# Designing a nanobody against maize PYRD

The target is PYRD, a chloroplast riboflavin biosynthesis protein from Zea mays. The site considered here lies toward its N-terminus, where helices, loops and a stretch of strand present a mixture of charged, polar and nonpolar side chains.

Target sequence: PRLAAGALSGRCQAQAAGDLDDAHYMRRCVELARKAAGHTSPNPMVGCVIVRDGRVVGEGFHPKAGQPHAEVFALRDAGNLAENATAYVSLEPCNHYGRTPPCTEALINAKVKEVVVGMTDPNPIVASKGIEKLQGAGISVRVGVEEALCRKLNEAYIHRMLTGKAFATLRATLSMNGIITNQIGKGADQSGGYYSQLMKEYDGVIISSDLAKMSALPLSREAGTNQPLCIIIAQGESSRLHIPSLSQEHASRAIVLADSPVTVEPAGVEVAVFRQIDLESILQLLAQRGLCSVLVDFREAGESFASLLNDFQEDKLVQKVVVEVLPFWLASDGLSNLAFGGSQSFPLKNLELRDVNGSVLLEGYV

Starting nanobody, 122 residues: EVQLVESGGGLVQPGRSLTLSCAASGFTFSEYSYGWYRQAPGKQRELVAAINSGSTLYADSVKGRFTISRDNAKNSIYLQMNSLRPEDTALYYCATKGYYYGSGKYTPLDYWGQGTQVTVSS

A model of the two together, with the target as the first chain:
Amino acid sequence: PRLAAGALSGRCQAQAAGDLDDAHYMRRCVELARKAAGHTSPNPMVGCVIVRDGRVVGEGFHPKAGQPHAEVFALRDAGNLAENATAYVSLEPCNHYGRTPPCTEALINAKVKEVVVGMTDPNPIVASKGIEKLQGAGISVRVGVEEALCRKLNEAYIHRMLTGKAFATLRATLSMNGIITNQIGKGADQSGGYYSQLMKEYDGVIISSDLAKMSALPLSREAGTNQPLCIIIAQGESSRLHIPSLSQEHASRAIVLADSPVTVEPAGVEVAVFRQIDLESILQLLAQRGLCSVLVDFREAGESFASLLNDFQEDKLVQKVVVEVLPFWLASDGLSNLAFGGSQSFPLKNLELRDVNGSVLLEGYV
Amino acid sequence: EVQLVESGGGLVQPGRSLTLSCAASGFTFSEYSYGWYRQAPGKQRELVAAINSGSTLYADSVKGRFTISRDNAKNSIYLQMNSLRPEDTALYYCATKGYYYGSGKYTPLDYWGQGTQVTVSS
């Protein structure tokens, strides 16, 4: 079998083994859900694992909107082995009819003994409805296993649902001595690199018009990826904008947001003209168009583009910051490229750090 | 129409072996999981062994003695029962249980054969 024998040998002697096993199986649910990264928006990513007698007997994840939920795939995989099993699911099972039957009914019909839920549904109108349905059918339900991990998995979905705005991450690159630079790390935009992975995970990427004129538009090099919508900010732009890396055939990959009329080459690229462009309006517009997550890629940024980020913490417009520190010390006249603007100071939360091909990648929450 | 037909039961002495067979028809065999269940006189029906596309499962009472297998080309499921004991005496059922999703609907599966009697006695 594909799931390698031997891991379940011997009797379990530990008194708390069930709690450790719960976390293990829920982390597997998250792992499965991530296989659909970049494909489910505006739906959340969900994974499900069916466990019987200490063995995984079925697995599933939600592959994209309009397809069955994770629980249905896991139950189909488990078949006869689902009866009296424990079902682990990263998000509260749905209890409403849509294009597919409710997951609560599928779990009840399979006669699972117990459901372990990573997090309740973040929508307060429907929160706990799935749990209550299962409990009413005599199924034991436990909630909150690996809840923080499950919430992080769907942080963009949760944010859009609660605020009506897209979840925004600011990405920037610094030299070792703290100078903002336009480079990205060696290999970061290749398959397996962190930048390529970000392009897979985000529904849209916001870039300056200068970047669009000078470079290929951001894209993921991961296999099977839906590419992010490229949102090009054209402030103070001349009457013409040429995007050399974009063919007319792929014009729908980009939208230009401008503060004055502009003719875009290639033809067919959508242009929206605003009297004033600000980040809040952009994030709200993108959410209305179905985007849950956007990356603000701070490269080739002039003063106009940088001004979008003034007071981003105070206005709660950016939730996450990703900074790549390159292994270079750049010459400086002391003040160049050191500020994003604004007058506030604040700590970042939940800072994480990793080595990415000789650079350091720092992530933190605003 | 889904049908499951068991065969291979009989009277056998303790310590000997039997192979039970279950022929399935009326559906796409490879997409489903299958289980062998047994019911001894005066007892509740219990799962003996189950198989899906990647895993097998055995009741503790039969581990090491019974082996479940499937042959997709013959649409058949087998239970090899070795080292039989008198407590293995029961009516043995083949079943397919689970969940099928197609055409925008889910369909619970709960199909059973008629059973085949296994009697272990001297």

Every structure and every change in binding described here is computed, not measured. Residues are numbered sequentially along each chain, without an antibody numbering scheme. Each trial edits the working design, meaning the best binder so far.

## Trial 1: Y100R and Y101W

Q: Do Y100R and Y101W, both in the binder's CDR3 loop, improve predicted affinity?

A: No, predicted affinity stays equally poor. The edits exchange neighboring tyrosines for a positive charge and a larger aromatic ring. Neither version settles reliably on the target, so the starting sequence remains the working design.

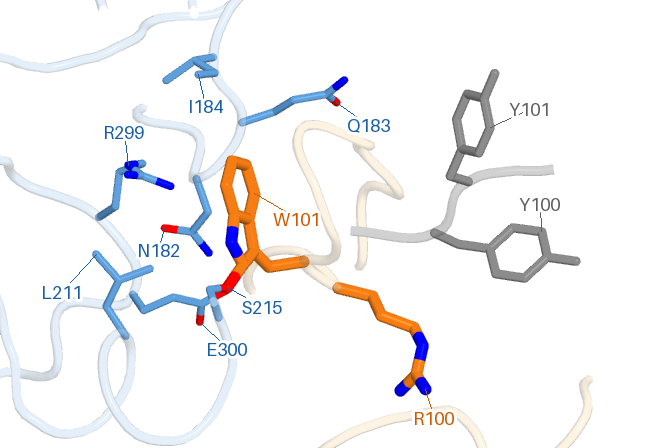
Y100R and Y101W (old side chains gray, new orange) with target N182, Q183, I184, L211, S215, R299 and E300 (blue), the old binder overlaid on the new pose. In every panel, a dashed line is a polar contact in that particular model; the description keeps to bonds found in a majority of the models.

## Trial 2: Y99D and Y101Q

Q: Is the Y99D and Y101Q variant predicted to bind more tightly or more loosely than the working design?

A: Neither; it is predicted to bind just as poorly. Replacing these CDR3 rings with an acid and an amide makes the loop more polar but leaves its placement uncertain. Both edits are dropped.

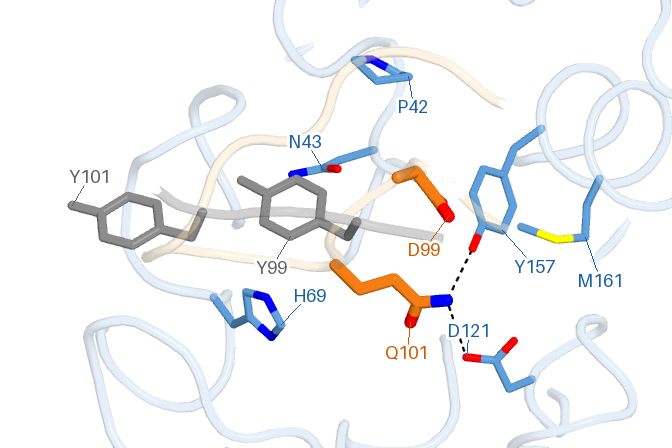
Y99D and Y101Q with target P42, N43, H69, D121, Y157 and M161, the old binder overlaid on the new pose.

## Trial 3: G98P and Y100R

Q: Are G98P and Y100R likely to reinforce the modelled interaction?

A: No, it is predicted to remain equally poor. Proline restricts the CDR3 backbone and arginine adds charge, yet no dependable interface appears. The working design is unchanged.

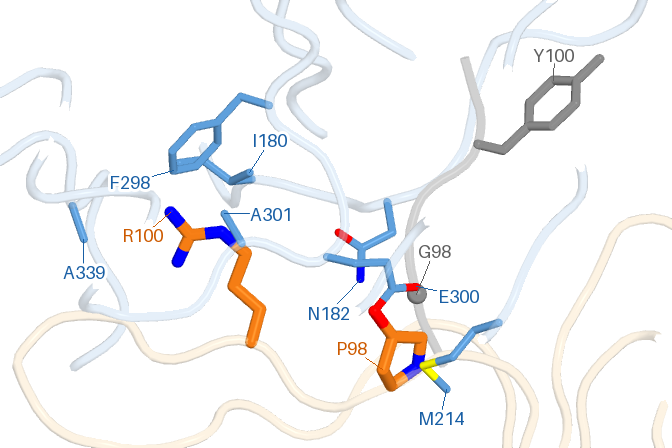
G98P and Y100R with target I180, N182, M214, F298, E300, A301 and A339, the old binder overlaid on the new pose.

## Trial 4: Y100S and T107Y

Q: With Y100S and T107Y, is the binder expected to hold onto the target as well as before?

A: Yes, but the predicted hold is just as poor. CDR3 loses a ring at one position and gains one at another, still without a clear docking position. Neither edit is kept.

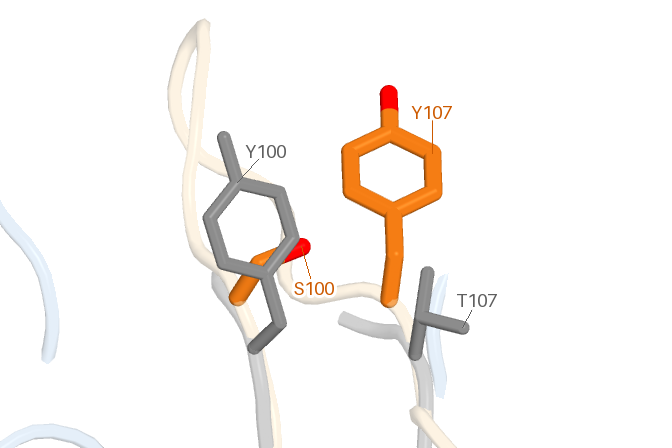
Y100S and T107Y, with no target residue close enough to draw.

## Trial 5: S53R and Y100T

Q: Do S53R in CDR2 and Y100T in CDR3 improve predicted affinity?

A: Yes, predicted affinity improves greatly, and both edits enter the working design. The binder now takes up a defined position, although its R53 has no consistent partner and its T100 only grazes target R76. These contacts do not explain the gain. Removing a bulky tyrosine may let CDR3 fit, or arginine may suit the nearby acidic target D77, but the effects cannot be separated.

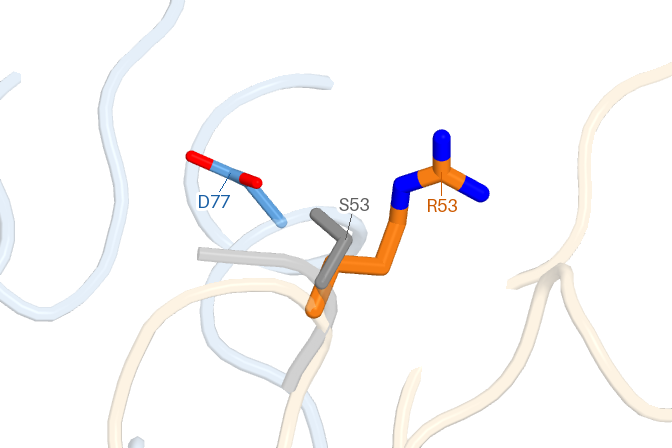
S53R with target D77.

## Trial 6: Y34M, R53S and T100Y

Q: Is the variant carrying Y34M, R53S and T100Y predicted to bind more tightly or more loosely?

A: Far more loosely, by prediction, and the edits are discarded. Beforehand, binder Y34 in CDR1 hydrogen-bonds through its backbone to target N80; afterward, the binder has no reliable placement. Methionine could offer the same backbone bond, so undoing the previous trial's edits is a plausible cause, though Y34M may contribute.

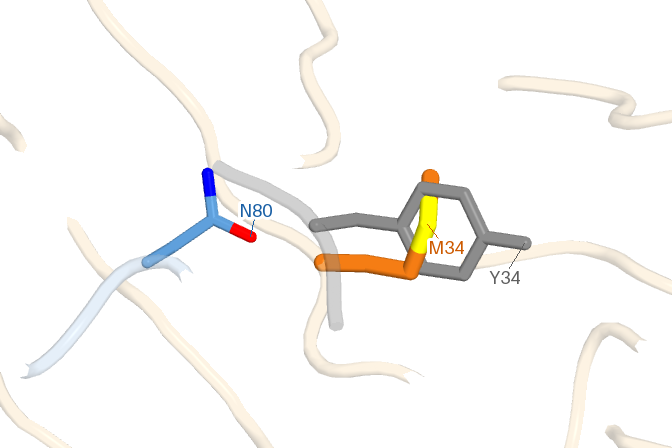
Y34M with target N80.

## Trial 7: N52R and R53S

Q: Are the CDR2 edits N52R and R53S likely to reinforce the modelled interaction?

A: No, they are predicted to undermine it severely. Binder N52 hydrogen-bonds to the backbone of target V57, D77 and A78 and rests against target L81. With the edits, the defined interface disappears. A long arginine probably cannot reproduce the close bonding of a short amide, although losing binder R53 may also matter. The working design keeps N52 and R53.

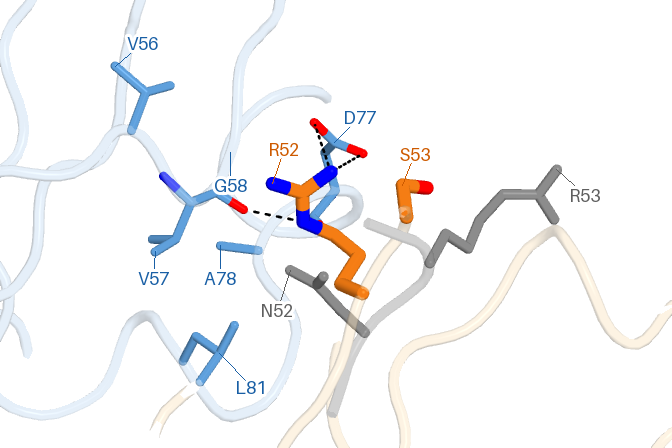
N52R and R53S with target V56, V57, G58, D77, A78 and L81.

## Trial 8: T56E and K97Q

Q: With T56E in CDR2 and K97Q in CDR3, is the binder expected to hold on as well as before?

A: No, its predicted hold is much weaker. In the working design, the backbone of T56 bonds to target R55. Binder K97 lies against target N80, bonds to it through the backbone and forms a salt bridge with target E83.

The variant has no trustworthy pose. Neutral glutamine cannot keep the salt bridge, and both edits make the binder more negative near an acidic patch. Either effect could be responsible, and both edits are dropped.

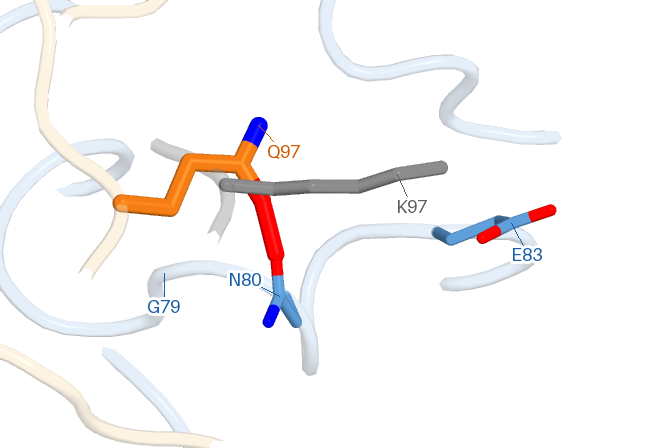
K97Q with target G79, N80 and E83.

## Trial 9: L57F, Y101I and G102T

# # # # #

• _Problem statement_
Read each line of the material, and wherever the word "Amino" turns up, copy that line.

• _The answer_
Amino acid sequence: PRLAAGALSGRCQAQAAGDLDDAHYMRRCVELARKAAGHTSPNPMVGCVIVRDGRVVGEGFHPKAGQPHAEVFALRDAGNLAENATAYVSLEPCNHYGRTPPCTEALINAKVKEVVVGMTDPNPIVASKGIEKLQGAGISVRVGVEEALCRKLNEAYIHRMLTGKAFATLRATLSMNGIITNQIGKGADQSGGYYSQLMKEYDGVIISSDLAKMSALPLSREAGTNQPLCIIIAQGESSRLHIPSLSQEHASRAIVLADSPVTVEPAGVEVAVFRQIDLESILQLLAQRGLCSVLVDFREAGESFASLLNDFQEDKLVQKVVVEVLPFWLASDGLSNLAFGGSQSFPLKNLELRDVNGSVLLEGYV
Amino acid sequence: EVQLVESGGGLVQPGRSLTLSCAASGFTFSEYSYGWYRQAPGKQRELVAAINSGSTLYADSVKGRFTISRDNAKNSIYLQMNSLRPEDTALYYCATKGYYYGSGKYTPLDYWGQGTQVTVSS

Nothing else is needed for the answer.